In cases of chronic liver failure, fibrosis, which is a scarring of the liver as a result of damage to liver cells, develops. Cirrhosis develops when the fibrosis becomes advanced. A complication of cirrhosis in turn causes ascites- excessive body fluids that accumulate in the lower abdomen, also known as the peritoneal cavity. It causes a bulging of the abdomen, which often appears as a protrusion of the belly. The development of ascites is attributed to two factors. First, there is an increase in pressure in the vein carrying blood from the intestines, spleen and stomach to the liver, which causes portal hypertension. Secondly, low levels of blood albumin, a condition known as hypoalbuminemia, leads to imbalances of blood volume. In cirrhosis, the blood volume is greatly reduced as the liver cannot not sufficiently produce albumin. The combination of high portal hypertension and hypoalbuminemia causes fluid seepage into the tissues, the dilation of verices (veins in the esophagus) and the enlargement of the spleen, leading to general edema. Generally, these conditions develop due to the increase of pressure in the veins and the accumulation of fluid in blood vessels in the abdomen. Moreover, hypoalbuminemia can make the kidney to retain body fluids and salt, and cause peripheral edema, which is the swelling of the legs.
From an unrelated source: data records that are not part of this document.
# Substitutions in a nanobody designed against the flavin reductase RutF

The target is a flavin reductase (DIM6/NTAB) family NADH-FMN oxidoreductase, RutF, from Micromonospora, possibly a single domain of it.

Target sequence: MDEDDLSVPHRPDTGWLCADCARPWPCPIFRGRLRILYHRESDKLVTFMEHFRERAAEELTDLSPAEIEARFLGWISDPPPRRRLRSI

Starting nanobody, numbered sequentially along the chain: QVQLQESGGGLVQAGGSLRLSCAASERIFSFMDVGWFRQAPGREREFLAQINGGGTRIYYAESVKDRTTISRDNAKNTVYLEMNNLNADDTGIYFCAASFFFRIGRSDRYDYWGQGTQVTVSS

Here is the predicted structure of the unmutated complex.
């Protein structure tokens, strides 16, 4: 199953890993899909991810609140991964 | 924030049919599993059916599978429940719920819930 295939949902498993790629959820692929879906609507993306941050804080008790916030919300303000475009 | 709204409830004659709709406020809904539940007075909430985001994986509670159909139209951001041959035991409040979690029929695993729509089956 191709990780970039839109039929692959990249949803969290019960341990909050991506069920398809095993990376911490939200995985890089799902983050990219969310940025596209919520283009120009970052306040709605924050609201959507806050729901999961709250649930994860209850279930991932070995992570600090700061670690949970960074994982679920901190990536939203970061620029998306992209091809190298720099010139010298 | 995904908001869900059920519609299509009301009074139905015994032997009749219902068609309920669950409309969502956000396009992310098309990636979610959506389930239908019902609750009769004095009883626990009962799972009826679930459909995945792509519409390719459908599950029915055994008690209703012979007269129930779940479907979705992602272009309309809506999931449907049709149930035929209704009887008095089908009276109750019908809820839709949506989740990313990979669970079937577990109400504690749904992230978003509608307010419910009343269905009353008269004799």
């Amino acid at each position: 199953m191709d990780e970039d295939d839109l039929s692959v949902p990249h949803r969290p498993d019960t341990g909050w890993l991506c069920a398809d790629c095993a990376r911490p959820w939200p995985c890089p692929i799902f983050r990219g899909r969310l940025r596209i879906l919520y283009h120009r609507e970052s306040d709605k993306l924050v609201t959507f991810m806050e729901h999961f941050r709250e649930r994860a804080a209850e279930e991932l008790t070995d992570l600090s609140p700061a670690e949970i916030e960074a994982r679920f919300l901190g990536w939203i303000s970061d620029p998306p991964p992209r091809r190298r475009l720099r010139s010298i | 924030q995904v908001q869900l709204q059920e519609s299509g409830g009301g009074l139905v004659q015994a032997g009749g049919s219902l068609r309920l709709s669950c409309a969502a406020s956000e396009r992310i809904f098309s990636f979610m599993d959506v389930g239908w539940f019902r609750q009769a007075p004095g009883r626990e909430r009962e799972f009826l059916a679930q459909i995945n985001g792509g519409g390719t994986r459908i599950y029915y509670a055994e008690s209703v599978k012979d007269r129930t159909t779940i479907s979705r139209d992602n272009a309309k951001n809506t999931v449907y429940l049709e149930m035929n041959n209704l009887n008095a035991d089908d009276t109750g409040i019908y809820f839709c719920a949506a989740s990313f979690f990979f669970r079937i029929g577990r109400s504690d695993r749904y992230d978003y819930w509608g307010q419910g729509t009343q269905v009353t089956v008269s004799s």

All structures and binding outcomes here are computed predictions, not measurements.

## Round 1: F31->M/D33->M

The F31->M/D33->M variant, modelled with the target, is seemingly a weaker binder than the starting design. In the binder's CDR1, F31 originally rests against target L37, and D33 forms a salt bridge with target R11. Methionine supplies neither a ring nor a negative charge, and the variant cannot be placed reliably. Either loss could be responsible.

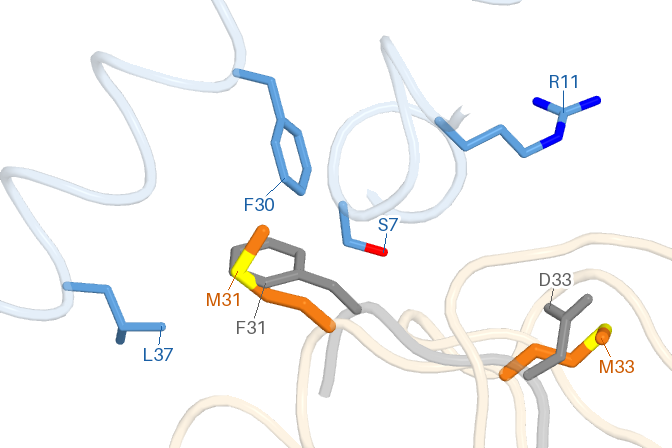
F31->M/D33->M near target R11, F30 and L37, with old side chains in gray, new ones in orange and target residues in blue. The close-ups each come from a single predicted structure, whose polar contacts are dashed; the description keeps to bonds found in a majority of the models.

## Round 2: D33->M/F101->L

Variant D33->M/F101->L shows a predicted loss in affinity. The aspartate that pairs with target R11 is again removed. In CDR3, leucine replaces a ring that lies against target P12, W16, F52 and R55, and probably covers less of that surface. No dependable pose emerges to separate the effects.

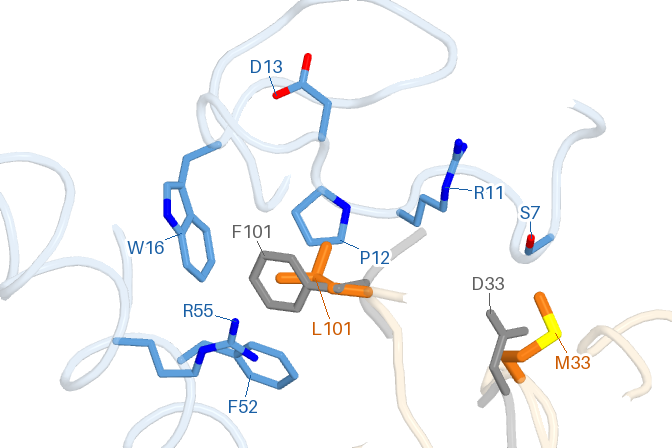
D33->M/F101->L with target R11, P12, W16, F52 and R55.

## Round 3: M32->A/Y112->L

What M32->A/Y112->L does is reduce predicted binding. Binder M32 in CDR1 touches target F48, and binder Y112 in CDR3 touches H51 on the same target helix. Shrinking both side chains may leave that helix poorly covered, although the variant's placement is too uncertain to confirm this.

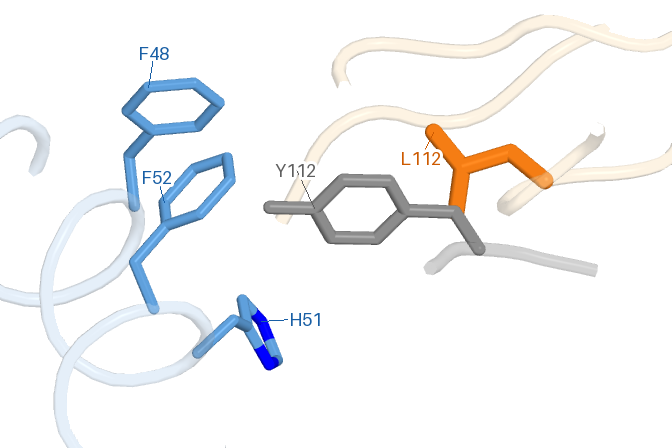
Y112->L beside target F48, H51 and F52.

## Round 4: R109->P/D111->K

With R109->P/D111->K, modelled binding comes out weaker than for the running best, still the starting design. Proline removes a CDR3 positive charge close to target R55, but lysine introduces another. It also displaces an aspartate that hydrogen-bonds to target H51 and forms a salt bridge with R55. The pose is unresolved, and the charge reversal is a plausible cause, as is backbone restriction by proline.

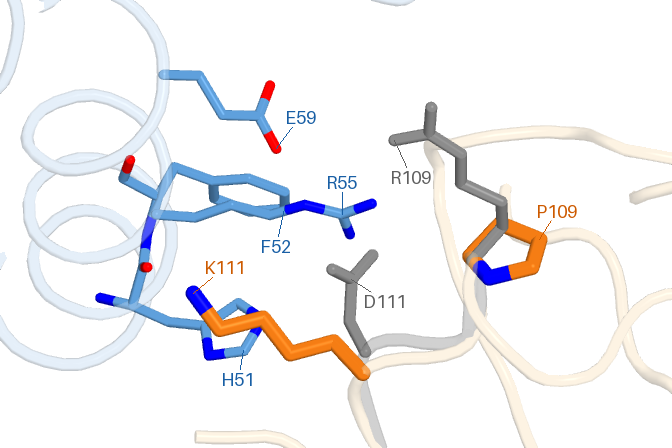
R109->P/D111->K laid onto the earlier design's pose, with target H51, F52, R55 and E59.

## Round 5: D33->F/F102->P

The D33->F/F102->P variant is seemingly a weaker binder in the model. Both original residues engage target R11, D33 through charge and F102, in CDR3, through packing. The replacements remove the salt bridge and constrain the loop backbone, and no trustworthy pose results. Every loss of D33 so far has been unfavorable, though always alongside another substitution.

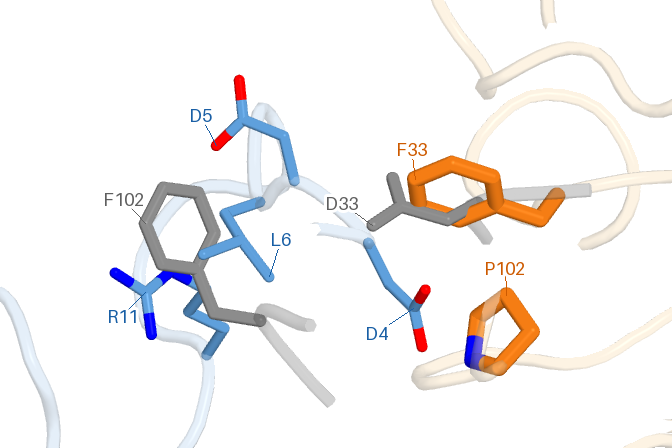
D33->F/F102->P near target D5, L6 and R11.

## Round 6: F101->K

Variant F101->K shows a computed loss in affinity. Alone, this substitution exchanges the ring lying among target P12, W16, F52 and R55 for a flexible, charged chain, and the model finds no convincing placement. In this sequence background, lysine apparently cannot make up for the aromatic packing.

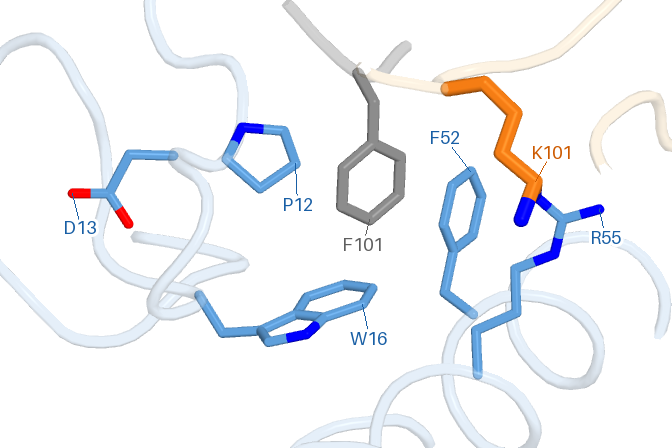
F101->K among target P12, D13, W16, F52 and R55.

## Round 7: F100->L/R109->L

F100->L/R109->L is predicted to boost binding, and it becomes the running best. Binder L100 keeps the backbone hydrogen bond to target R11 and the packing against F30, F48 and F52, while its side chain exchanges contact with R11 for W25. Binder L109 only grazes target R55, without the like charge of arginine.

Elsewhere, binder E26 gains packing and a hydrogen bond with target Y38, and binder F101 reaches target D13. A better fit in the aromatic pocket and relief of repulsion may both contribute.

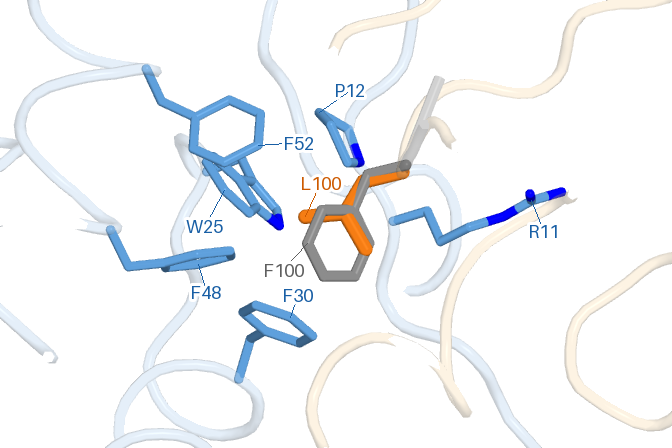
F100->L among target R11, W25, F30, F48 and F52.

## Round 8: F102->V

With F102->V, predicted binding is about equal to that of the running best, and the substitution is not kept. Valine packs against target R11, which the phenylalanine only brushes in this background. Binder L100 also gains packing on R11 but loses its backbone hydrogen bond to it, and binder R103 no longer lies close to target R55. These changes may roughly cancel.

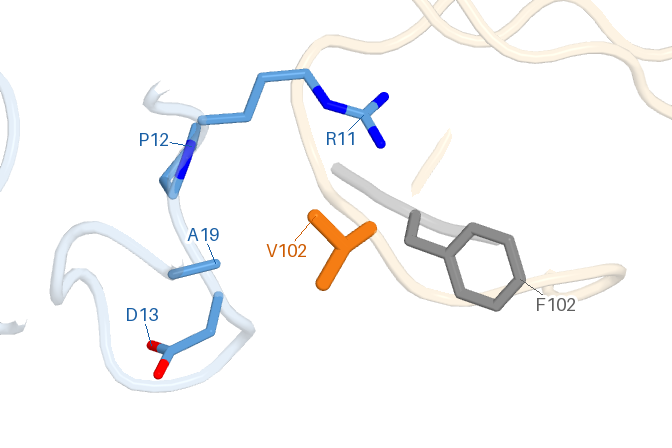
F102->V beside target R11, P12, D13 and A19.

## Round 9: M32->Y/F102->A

Bleeding and poor blood clotting
The liver is responsible for the production of essential blood clotting substances, such as fibrins and prothrombin, which are involved in coagulation. Liver failure prevents the production of these substances due to damage of involved cells. This is especially the case in cirrhosis related liver failure and in alcoholic patients. The deficiency of blood proteins in the body causes gum bleeding during brushing and frequent hemorrhage in bruises and the thrombosis, which hinders clotting. Due to advanced cirrhosis, the inflammation of the liver’s cellular cells causes serious internal hemorrhage (Jutabha, 2005). Hemorrhage into the abdomen is responsible for pain in the lower abdomen, and is often life threatening.